> **Work instruction**:
Below are the records. Retype exactly the lines between the lines holding "Advisor: It is" and "Predicted complex (target, then", inclusive.

::: Given information

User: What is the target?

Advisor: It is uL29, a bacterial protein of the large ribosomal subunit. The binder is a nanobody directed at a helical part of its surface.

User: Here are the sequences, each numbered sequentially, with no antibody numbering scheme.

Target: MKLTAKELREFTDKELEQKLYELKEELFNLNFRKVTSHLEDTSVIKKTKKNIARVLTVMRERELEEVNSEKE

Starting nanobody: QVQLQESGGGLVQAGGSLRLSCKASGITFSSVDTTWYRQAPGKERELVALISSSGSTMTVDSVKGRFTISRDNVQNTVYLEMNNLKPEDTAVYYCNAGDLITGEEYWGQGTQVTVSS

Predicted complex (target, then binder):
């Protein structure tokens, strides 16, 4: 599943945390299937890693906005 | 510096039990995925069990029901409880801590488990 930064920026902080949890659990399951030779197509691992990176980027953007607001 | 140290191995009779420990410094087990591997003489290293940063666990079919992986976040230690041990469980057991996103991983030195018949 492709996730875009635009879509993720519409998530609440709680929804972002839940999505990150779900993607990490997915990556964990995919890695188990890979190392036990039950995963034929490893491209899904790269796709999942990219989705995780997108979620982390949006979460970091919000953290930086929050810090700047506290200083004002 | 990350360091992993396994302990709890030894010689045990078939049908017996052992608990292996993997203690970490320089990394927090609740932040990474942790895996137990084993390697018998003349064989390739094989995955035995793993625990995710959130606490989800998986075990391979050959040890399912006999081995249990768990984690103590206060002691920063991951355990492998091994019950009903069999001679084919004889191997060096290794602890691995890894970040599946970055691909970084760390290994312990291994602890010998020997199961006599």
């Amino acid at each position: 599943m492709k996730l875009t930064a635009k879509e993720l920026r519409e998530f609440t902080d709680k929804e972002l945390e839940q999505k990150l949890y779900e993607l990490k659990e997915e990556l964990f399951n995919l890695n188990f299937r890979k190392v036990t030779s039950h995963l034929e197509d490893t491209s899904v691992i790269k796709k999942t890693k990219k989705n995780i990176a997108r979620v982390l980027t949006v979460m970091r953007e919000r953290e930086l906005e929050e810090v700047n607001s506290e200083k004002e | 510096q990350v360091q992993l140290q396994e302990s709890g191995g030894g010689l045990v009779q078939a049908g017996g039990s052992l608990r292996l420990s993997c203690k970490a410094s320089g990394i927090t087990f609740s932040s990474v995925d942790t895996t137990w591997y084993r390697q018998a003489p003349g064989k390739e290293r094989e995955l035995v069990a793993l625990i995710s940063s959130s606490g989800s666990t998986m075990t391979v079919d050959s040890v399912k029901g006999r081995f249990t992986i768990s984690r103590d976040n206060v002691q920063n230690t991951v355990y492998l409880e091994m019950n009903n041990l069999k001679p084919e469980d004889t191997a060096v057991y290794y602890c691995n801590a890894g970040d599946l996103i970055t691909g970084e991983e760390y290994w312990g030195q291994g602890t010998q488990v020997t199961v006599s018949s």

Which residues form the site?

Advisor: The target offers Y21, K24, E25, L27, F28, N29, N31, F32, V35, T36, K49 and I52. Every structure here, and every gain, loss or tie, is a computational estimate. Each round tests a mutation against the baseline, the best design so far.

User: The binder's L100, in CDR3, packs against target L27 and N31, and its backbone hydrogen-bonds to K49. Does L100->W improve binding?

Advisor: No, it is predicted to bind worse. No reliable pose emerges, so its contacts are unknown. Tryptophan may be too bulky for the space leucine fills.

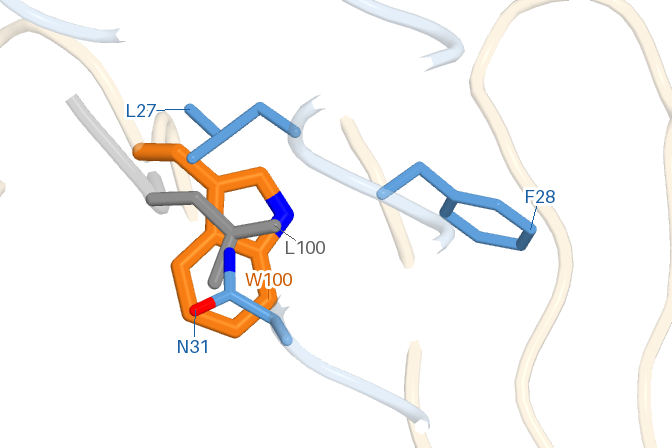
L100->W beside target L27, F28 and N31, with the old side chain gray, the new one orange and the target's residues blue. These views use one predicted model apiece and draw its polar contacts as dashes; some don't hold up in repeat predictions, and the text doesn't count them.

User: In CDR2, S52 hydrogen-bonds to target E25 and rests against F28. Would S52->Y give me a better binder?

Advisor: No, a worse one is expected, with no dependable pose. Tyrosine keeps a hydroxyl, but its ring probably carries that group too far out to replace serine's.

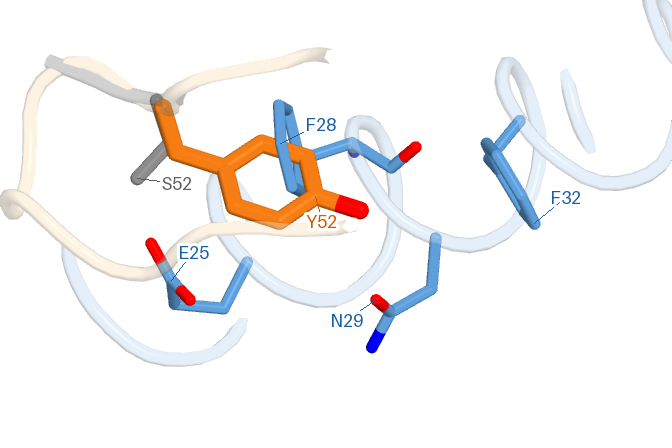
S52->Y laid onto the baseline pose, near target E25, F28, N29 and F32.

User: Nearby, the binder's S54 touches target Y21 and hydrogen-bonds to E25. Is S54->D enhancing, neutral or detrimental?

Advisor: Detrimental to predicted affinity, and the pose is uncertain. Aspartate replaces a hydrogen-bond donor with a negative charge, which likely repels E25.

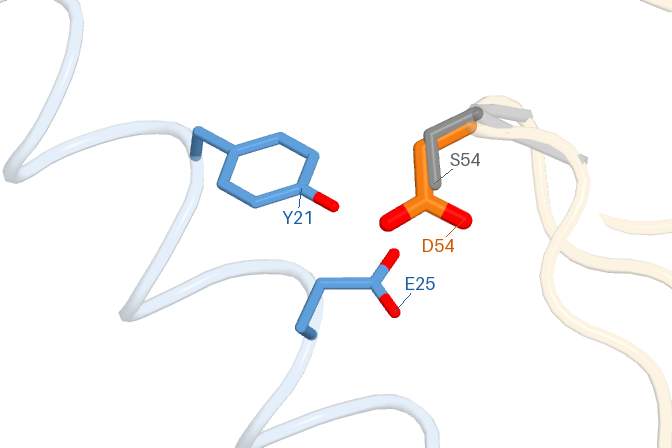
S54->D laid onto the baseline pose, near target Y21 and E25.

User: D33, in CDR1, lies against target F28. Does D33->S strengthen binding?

::::::

> **Response**:
Advisor: It is uL29, a bacterial protein of the large ribosomal subunit. The binder is a nanobody directed at a helical part of its surface.

User: Here are the sequences, each numbered sequentially, with no antibody numbering scheme.

Target: MKLTAKELREFTDKELEQKLYELKEELFNLNFRKVTSHLEDTSVIKKTKKNIARVLTVMRERELEEVNSEKE

Starting nanobody: QVQLQESGGGLVQAGGSLRLSCKASGITFSSVDTTWYRQAPGKERELVALISSSGSTMTVDSVKGRFTISRDNVQNTVYLEMNNLKPEDTAVYYCNAGDLITGEEYWGQGTQVTVSS

Predicted complex (target, then binder):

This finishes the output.